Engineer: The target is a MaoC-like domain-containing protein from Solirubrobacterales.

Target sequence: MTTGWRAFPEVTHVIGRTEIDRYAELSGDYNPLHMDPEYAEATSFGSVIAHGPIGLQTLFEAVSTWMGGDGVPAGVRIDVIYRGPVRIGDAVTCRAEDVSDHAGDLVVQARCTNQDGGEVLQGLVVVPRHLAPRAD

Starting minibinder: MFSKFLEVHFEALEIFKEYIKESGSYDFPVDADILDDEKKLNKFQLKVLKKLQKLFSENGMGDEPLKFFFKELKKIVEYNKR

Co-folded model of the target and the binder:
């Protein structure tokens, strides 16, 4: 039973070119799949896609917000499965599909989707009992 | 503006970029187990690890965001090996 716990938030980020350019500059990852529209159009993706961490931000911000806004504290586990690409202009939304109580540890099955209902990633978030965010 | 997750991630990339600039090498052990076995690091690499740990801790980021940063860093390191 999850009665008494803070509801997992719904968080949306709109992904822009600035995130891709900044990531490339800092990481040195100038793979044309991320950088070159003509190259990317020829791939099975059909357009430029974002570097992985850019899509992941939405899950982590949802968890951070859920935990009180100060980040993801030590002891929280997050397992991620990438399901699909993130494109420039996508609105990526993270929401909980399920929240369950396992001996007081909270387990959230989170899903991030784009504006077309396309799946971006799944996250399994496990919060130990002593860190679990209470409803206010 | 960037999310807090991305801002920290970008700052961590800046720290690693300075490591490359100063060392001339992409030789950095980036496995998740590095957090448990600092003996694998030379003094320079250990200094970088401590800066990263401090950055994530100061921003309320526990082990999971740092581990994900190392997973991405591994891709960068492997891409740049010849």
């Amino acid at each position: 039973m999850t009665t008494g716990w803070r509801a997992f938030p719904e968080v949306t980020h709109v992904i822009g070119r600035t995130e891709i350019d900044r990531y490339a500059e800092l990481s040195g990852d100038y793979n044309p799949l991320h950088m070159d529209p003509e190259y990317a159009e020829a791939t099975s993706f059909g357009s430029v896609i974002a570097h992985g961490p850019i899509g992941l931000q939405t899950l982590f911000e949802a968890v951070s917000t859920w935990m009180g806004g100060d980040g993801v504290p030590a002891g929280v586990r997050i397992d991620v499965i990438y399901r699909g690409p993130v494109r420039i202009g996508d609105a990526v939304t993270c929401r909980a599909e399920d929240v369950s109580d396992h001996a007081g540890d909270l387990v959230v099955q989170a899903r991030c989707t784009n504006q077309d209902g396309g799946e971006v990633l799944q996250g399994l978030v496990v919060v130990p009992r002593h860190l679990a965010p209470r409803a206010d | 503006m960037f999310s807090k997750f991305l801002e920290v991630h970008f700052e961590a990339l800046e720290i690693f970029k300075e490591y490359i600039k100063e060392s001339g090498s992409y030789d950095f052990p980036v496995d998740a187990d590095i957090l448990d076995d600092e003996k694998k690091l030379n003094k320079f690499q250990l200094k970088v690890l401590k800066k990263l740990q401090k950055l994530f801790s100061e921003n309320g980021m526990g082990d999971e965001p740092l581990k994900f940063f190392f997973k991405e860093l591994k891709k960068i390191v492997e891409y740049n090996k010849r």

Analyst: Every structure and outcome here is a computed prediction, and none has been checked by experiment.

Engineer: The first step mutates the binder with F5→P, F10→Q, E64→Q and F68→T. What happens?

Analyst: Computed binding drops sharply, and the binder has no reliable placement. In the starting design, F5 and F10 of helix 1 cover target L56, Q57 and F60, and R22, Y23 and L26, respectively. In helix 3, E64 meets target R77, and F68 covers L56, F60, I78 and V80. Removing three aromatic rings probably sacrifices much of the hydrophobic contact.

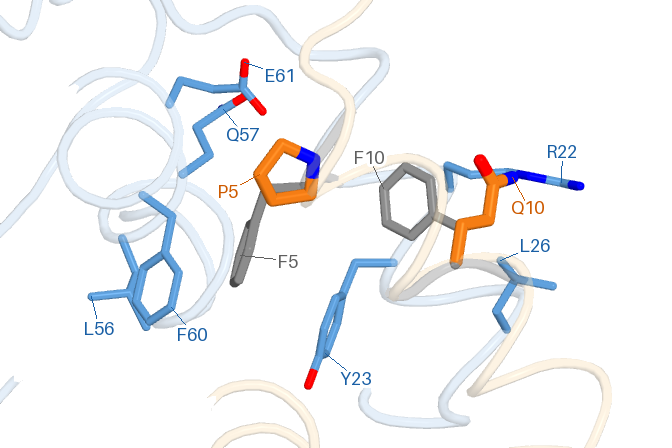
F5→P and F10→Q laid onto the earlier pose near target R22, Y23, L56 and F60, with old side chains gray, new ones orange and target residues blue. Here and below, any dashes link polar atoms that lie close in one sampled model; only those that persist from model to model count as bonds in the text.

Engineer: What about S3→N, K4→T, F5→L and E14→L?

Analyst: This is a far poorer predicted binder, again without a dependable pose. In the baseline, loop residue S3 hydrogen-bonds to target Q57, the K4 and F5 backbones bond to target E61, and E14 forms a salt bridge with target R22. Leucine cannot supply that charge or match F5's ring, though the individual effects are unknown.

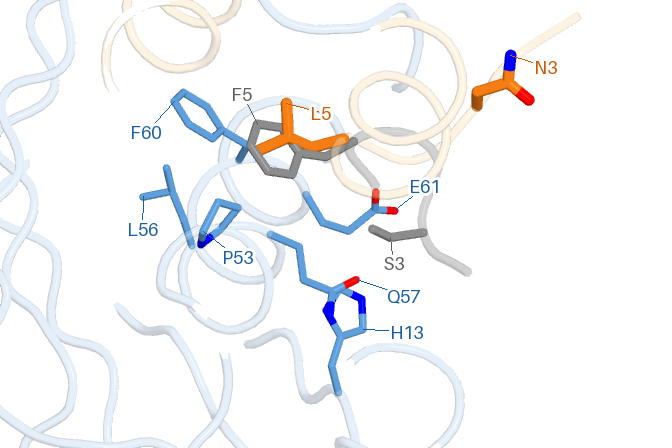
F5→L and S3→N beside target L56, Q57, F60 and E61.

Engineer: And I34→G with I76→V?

What to work on:
Using the records above, copy every line that has the word "Engineer" in it.

Solution to this task:
Engineer: The target is a MaoC-like domain-containing protein from Solirubrobacterales.
Engineer: The first step mutates the binder with F5→P, F10→Q, E64→Q and F68→T. What happens?
Engineer: What about S3→N, K4→T, F5→L and E14→L?
Engineer: And I34→G with I76→V?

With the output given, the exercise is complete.